What you should do: Search the records that follow and extract every line containing the string "tryptophan".

:: Records for processing ::

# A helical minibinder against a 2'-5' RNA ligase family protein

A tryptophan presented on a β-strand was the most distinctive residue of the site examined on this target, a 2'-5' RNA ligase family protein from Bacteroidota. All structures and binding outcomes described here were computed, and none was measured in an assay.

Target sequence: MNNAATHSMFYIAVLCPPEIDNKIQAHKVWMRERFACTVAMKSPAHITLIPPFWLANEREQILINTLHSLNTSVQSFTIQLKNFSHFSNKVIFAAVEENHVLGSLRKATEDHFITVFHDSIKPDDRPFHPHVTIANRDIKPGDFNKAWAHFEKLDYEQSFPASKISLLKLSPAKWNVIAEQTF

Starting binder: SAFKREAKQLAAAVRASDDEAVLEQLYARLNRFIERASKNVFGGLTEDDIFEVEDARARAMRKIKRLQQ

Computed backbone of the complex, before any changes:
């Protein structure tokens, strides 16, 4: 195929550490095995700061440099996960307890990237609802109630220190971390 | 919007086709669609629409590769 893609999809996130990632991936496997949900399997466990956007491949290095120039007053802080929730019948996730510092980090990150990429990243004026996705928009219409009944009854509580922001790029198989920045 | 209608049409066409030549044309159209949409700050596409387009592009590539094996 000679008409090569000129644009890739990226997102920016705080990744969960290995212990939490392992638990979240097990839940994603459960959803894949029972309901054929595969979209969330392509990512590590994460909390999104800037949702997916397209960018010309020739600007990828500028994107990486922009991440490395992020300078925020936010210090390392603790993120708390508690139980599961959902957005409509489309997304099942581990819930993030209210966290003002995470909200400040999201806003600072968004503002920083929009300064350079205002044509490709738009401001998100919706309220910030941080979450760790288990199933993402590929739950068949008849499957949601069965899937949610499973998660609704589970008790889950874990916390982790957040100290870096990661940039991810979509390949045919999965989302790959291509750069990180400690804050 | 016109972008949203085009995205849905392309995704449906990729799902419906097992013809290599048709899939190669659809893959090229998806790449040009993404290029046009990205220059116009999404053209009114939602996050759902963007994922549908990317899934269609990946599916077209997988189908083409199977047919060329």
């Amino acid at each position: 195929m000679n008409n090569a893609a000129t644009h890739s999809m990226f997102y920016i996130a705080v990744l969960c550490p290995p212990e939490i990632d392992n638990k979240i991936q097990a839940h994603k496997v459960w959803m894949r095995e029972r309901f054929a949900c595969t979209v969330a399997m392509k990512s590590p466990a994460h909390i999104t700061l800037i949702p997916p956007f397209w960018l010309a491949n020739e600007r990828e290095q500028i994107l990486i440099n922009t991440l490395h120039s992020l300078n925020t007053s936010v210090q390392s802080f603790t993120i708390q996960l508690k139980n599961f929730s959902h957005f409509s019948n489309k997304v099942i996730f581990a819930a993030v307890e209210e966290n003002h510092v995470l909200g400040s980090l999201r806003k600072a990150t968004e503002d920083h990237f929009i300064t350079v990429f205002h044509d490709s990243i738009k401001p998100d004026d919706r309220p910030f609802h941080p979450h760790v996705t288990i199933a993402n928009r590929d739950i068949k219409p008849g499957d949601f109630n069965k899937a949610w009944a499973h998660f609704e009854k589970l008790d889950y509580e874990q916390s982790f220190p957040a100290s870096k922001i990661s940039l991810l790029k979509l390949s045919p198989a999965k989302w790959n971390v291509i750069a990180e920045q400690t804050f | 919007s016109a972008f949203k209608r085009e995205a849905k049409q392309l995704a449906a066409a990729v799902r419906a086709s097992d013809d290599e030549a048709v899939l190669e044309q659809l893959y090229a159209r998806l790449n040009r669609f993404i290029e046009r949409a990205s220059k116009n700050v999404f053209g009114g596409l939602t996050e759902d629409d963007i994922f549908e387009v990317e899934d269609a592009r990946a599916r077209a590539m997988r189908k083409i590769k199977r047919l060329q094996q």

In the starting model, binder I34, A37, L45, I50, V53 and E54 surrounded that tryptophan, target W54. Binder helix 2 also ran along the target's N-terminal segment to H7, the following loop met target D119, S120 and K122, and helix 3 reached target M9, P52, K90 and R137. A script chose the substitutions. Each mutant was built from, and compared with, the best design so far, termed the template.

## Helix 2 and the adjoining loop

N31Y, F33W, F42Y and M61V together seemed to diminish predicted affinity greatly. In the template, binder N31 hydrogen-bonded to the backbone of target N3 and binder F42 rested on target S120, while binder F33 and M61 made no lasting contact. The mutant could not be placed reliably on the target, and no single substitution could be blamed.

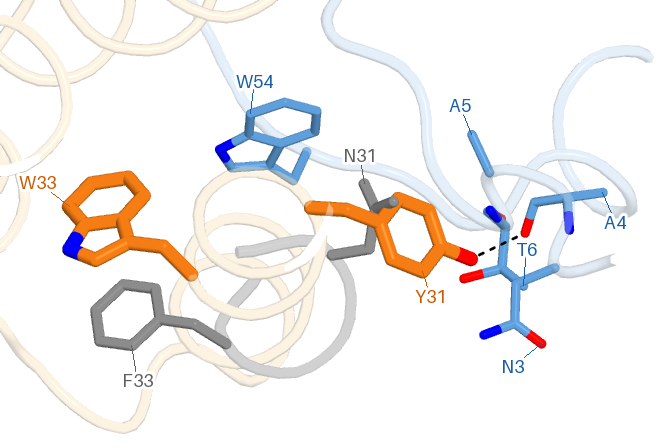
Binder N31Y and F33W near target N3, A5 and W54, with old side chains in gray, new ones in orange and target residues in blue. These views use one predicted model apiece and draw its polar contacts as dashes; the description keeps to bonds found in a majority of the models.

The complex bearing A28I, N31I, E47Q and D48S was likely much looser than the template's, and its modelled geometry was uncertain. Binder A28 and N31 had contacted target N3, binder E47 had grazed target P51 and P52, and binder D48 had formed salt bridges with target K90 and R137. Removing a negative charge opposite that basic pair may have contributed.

:::

Solution below:
A tryptophan presented on a β-strand was the most distinctive residue of the site examined on this target, a 2'-5' RNA ligase family protein from Bacteroidota. All structures and binding outcomes described here were computed, and none was measured in an assay.
In the starting model, binder I34, A37, L45, I50, V53 and E54 surrounded that tryptophan, target W54. Binder helix 2 also ran along the target's N-terminal segment to H7, the following loop met target D119, S120 and K122, and helix 3 reached target M9, P52, K90 and R137. A script chose the substitutions. Each mutant was built from, and compared with, the best design so far, termed the template.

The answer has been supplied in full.